What you are asked to do
Verbatim copy, pictures excluded: every line from the one with "Student: Would you expect p.Met21Phe" through the final line of the data below, and no other line.

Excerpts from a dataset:

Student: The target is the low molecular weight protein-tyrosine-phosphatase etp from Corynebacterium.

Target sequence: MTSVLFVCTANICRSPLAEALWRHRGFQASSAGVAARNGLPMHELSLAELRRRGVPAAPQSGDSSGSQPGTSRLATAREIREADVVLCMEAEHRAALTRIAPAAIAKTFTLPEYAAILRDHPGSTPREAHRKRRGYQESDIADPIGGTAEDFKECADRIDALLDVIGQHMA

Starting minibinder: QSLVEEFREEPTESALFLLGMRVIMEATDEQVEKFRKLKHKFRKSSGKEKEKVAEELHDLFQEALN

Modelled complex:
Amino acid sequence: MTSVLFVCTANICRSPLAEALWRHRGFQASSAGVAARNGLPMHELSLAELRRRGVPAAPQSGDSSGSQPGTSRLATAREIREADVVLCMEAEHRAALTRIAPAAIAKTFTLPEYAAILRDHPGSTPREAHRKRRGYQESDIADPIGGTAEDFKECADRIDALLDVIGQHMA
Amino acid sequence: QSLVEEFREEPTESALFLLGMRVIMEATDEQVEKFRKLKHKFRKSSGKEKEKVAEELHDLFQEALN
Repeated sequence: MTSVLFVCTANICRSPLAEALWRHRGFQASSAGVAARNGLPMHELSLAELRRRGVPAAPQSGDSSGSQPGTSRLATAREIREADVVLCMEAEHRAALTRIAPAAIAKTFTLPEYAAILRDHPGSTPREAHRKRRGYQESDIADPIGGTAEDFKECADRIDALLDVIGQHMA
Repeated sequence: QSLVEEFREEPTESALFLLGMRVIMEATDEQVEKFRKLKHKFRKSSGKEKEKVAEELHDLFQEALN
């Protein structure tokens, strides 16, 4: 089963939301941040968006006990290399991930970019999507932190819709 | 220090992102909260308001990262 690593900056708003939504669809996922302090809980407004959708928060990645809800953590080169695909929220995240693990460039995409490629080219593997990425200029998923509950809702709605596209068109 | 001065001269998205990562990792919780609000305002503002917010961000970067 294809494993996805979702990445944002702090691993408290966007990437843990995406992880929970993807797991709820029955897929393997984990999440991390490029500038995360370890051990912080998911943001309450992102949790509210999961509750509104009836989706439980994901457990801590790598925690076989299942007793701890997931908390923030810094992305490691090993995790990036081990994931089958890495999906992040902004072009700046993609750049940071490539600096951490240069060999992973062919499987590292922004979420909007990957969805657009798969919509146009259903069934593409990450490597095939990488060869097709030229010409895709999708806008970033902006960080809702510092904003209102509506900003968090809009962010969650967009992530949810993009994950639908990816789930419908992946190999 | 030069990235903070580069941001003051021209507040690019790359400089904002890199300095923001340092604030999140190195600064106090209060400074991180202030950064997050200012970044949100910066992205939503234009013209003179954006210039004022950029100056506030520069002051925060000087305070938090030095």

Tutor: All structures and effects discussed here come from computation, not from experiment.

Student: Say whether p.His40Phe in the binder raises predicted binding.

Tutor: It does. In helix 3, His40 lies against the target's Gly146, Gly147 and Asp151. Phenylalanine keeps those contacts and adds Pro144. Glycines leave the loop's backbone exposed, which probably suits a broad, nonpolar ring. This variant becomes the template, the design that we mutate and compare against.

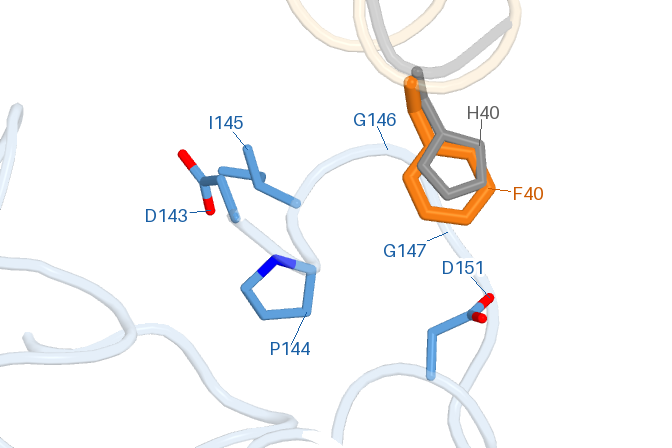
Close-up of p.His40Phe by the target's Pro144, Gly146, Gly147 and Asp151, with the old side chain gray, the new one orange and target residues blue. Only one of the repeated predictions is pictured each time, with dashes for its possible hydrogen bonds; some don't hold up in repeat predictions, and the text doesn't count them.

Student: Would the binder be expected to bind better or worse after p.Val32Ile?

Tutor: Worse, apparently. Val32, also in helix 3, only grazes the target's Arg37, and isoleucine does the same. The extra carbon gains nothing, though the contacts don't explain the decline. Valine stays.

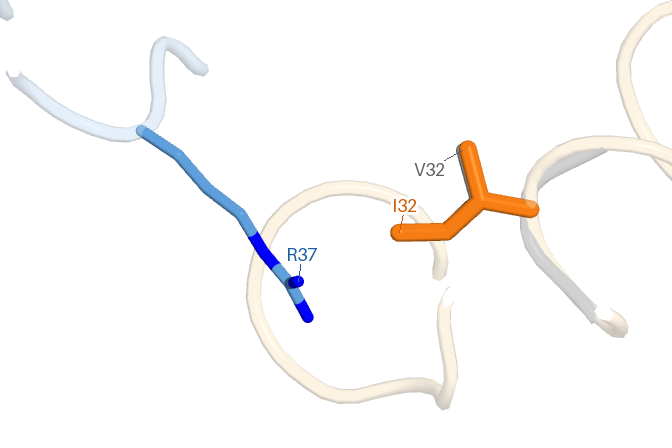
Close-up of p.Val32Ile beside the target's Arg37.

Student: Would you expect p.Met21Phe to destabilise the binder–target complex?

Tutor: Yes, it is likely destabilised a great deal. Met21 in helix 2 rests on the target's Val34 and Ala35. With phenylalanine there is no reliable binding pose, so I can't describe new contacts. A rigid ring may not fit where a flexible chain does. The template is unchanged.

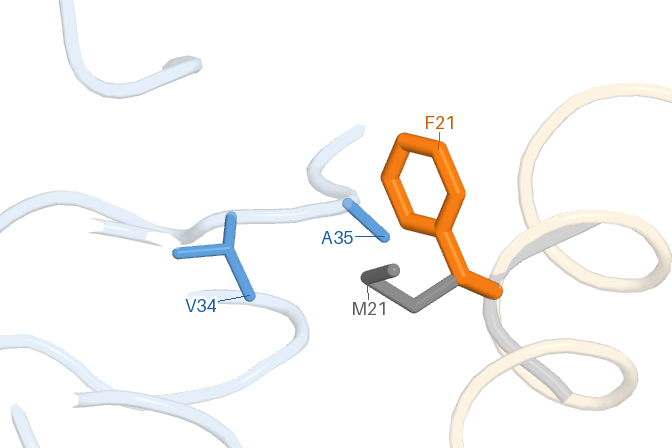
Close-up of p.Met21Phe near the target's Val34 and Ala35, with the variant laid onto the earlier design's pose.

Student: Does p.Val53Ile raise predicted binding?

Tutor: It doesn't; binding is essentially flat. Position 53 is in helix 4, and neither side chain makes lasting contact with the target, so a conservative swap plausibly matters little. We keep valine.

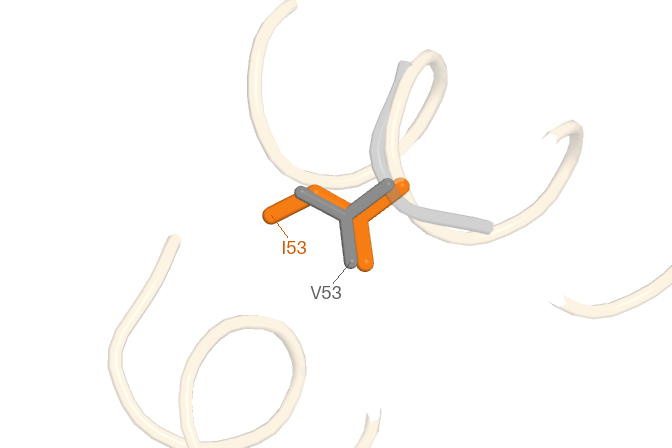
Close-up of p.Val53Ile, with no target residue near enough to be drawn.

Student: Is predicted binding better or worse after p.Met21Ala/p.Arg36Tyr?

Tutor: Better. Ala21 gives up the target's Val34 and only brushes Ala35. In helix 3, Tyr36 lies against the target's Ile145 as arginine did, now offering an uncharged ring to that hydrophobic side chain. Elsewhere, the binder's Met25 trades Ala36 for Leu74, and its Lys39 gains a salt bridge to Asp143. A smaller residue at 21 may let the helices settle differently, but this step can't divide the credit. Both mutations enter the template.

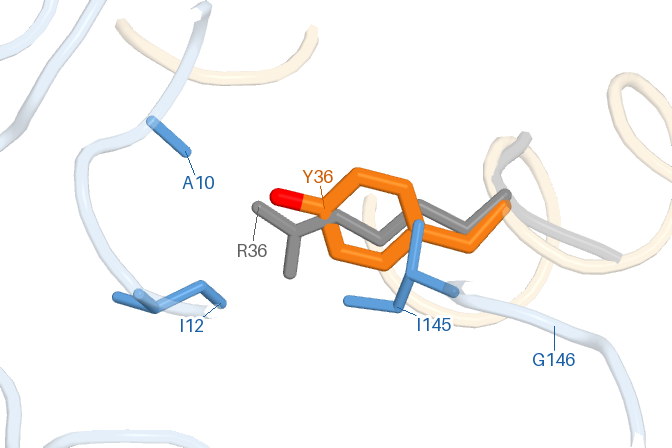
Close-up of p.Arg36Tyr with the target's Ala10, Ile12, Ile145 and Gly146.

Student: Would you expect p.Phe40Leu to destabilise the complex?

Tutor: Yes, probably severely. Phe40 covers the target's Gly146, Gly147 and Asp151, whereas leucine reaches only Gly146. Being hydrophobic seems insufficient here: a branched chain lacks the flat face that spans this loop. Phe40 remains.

Response to this task
Student: Would you expect p.Met21Phe to destabilise the binder–target complex?

Tutor: Yes, it is likely destabilised a great deal. Met21 in helix 2 rests on the target's Val34 and Ala35. With phenylalanine there is no reliable binding pose, so I can't describe new contacts. A rigid ring may not fit where a flexible chain does. The template is unchanged.

Close-up of p.Met21Phe near the target's Val34 and Ala35, with the variant laid onto the earlier design's pose.

Student: Does p.Val53Ile raise predicted binding?

Tutor: It doesn't; binding is essentially flat. Position 53 is in helix 4, and neither side chain makes lasting contact with the target, so a conservative swap plausibly matters little. We keep valine.

Close-up of p.Val53Ile, with no target residue near enough to be drawn.

Student: Is predicted binding better or worse after p.Met21Ala/p.Arg36Tyr?

Tutor: Better. Ala21 gives up the target's Val34 and only brushes Ala35. In helix 3, Tyr36 lies against the target's Ile145 as arginine did, now offering an uncharged ring to that hydrophobic side chain. Elsewhere, the binder's Met25 trades Ala36 for Leu74, and its Lys39 gains a salt bridge to Asp143. A smaller residue at 21 may let the helices settle differently, but this step can't divide the credit. Both mutations enter the template.

Close-up of p.Arg36Tyr with the target's Ala10, Ile12, Ile145 and Gly146.

Student: Would you expect p.Phe40Leu to destabilise the complex?

Tutor: Yes, probably severely. Phe40 covers the target's Gly146, Gly147 and Asp151, whereas leucine reaches only Gly146. Being hydrophobic seems insufficient here: a branched chain lacks the flat face that spans this loop. Phe40 remains.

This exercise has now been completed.